WASHINGTON -- Congressional negotiators have a tentative deal to pay for the U.S. Embassy in Iraq but could not resolve all their differences on a spending bill, delaying approval of $81 billion for Iraq and Afghanistan for at least a few weeks. As a result, President Bush probably will not get the measure until mid-May. The Senate planned to be on break next week, returning to work on May 9. Congressional aides say a tentative agreement would include $592 million for an embassy in Baghdad, the Iraqi capital. The final amount is below the $658 million that Secretary of State Condoleezza Rice had wanted for it.
BEIJING -- Taiwan's opposition leader appealed for a peaceful settlement to tensions between Beijing and Taipei ahead of a meeting today with President Hu Jintao in the highest-level contact between the two sides in six decades. Lien Chan's meeting with Hu will cap a reconciliation between Taiwan's Nationalists and China's communists. The two groups fought a civil war that split China in 1949 but have united in opposition to Taiwanese activists who want formal independence. Lien's eight-day visit to the mainland comes amid efforts by Beijing to isolate Taiwanese President Chen Shui-bian, whose party favors independence, by forging ties with parties such as Lien's that support eventually uniting Taiwan with the mainland.
JERUSALEM -- In his toughest warning to militants, Palestinian leader Mahmoud Abbas on Thursday threatened to strike with an "iron fist" anyone who violates a truce with Israel and pledged quiet during Israel's withdrawal from the Gaza Strip and four West Bank settlements this summer.

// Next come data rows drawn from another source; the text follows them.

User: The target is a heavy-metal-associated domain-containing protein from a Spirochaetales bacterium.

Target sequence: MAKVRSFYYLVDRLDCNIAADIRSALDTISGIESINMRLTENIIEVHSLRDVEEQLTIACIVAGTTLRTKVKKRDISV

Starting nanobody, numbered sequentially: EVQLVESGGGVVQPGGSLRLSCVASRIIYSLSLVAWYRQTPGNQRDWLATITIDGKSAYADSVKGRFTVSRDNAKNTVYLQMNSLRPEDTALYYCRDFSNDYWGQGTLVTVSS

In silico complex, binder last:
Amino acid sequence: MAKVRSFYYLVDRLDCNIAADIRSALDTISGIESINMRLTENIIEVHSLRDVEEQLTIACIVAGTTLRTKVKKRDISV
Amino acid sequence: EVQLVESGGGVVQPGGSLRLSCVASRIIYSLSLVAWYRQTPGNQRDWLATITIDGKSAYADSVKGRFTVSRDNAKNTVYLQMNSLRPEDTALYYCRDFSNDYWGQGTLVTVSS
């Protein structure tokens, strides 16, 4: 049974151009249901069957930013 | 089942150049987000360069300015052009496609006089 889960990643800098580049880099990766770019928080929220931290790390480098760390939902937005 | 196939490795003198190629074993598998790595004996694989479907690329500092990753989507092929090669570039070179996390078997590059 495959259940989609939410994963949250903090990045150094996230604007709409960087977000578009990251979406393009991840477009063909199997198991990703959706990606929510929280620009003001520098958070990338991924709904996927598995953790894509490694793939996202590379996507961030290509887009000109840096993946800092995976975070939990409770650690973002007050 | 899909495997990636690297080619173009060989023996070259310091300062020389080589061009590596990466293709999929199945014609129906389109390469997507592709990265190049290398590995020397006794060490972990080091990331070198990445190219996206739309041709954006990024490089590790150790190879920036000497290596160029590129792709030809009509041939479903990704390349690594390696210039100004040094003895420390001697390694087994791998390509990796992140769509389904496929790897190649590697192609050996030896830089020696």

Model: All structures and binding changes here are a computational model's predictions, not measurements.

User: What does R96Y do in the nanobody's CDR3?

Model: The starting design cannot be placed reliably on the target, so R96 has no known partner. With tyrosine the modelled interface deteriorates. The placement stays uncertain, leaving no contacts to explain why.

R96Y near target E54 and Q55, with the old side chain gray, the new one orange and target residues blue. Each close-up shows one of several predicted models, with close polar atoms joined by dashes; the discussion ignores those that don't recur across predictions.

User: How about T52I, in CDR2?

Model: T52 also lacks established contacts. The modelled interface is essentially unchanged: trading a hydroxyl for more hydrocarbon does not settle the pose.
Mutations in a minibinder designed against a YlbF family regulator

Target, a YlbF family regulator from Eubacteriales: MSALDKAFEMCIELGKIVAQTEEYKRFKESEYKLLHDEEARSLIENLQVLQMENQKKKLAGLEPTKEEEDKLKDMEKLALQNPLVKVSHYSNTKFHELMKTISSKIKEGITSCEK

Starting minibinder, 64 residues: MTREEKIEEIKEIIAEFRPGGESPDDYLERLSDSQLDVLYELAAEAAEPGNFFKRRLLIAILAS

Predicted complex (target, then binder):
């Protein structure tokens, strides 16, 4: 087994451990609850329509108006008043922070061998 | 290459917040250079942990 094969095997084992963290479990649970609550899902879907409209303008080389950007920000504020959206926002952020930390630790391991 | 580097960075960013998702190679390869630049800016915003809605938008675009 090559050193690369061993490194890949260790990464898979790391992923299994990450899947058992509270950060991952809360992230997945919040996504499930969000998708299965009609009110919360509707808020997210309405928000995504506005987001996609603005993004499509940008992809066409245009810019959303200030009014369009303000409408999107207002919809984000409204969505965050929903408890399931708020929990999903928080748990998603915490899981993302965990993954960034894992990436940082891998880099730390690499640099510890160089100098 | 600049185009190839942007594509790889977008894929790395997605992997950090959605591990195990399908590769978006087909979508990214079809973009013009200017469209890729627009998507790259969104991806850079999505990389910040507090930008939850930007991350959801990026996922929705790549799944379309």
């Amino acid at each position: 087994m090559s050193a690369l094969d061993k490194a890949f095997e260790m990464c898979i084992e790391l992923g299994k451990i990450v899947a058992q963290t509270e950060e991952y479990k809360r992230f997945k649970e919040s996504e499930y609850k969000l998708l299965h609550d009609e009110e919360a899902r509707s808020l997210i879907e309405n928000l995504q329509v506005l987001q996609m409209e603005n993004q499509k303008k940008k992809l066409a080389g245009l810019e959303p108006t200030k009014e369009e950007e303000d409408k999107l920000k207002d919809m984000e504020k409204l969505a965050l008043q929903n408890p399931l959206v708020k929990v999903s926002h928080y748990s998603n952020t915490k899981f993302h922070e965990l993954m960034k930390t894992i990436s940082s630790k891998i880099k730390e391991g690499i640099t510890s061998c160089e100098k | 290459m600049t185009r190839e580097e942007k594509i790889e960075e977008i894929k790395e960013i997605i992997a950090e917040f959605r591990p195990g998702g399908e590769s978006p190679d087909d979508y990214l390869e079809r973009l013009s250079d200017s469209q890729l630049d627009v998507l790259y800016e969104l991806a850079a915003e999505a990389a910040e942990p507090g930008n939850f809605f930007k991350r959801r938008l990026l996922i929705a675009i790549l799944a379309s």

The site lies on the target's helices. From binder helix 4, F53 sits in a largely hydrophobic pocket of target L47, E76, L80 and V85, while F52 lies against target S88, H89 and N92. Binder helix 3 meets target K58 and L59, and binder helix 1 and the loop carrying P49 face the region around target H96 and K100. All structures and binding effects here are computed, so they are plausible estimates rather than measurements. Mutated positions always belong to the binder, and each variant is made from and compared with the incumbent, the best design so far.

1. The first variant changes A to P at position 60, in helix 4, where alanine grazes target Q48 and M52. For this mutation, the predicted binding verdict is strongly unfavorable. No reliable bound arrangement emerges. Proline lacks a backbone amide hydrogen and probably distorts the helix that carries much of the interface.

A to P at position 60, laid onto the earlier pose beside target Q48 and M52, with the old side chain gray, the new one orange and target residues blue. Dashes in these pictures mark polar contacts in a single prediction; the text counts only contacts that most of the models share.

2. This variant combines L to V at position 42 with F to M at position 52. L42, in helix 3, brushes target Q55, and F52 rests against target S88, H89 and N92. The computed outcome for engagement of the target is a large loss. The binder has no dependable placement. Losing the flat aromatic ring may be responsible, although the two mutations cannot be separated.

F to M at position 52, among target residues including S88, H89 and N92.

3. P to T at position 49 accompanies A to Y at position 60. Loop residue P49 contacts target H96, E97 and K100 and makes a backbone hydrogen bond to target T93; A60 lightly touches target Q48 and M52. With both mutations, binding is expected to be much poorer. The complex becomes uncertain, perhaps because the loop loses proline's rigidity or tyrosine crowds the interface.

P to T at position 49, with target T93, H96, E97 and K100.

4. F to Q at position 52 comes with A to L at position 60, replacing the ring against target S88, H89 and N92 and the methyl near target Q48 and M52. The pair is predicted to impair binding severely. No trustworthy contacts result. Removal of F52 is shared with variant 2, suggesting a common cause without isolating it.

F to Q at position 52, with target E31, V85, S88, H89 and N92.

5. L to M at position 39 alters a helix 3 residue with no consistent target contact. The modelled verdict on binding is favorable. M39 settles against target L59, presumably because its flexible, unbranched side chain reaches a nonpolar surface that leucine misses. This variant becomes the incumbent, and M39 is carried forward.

Meanwhile, about 10,000 Israelis streamed into one of the West Bank settlements slated for evacuation to protest the pullout. The rally, far smaller than organizers had expected, followed a protest in a Gaza settlement bloc Wednesday that also was smaller than planned. Most of the militant groups have agreed to a truce with Israel, declared in February.
FORT BRAGG, N.C. -- A military jury sentenced a soldier to death Thursday for a grenade and rifle attack on his own comrades during the opening days of the Iraq invasion, a barrage that killed two officers and that prosecutors said was driven by religious extremism. Sgt. Hasan Akbar gave a brief, barely audible apology hours earlier. He could have been sentenced to life in prison with or without parole for the early morning March 2003 attack, which also wounded 14 fellow members of the Army's 101st Airborne Division at Camp Pennsylvania in Kuwait.
ATLANTA -- After years of promoting the chemical DEET as the best defense against West Nile-bearing mosquitoes, the government for the first time is recommending the use of two other insect repellents. Repellents containing the chemical picaridin or the oil of lemon eucalyptus offer "long-lasting protection against mosquito bites," the Centers for Disease Control and Prevention said, adding that repellents with DEET remain on the agency's recommendation list. Both products have been available elsewhere in the world, including Europe and Australia, "for some time," the CDC said.